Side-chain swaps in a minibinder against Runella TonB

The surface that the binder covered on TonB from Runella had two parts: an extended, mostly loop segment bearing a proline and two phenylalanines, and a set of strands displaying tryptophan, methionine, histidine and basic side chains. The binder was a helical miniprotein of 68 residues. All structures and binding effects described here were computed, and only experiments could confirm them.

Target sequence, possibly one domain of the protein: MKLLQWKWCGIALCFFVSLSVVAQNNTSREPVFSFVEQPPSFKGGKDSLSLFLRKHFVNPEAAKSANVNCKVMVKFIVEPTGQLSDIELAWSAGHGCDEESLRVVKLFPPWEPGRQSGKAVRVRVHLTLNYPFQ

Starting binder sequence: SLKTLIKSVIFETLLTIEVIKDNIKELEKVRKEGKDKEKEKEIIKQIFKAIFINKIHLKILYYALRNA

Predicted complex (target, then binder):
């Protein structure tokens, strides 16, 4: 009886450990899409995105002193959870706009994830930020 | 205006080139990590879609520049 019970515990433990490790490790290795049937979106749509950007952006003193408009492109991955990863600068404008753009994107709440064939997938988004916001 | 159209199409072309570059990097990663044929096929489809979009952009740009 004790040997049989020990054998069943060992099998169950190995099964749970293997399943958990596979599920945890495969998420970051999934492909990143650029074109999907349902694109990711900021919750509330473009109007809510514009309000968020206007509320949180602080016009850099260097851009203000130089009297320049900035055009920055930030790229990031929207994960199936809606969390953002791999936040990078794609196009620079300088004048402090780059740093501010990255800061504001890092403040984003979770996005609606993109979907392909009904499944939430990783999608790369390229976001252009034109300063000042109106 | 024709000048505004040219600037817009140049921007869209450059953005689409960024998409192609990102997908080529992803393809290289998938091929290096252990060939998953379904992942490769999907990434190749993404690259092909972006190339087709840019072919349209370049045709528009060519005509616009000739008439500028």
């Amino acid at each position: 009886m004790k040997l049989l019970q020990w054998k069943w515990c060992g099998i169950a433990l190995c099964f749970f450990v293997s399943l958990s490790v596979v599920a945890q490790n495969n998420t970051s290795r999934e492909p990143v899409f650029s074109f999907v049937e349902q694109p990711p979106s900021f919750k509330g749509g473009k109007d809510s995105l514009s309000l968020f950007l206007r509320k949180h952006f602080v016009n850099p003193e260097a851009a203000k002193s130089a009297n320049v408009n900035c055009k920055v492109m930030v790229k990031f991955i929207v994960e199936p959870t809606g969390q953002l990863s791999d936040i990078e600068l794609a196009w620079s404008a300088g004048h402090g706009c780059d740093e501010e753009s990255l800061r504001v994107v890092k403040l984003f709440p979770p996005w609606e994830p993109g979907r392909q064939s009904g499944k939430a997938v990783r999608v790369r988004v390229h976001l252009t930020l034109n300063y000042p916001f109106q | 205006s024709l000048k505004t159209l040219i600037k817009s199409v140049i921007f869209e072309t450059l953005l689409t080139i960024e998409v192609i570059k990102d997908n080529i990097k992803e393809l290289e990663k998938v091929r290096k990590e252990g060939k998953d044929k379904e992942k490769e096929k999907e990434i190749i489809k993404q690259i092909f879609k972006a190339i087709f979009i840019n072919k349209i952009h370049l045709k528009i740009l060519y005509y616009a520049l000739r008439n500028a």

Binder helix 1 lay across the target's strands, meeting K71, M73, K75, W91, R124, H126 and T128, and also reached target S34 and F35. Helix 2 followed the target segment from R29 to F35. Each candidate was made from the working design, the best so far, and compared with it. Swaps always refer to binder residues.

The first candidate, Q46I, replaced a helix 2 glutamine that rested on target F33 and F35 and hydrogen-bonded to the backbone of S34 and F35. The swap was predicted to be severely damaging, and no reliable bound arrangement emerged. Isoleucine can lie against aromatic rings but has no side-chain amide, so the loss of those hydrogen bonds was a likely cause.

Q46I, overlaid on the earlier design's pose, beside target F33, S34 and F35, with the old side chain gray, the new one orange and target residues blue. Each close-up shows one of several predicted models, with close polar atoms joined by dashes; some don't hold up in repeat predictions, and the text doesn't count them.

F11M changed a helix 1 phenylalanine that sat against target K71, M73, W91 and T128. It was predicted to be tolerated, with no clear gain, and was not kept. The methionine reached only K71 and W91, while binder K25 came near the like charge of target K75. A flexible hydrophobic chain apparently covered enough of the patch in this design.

------------------------------------------------------------------------

- _WHAT YOU WILL DO_: Using only the data above, copy out the lines that include the word "segment".

- _WRITTEN SOLUTION_:
The surface that the binder covered on TonB from Runella had two parts: an extended, mostly loop segment bearing a proline and two phenylalanines, and a set of strands displaying tryptophan, methionine, histidine and basic side chains. The binder was a helical miniprotein of 68 residues. All structures and binding effects described here were computed, and only experiments could confirm them.
Binder helix 1 lay across the target's strands, meeting K71, M73, K75, W91, R124, H126 and T128, and also reached target S34 and F35. Helix 2 followed the target segment from R29 to F35. Each candidate was made from the working design, the best so far, and compared with it. Swaps always refer to binder residues.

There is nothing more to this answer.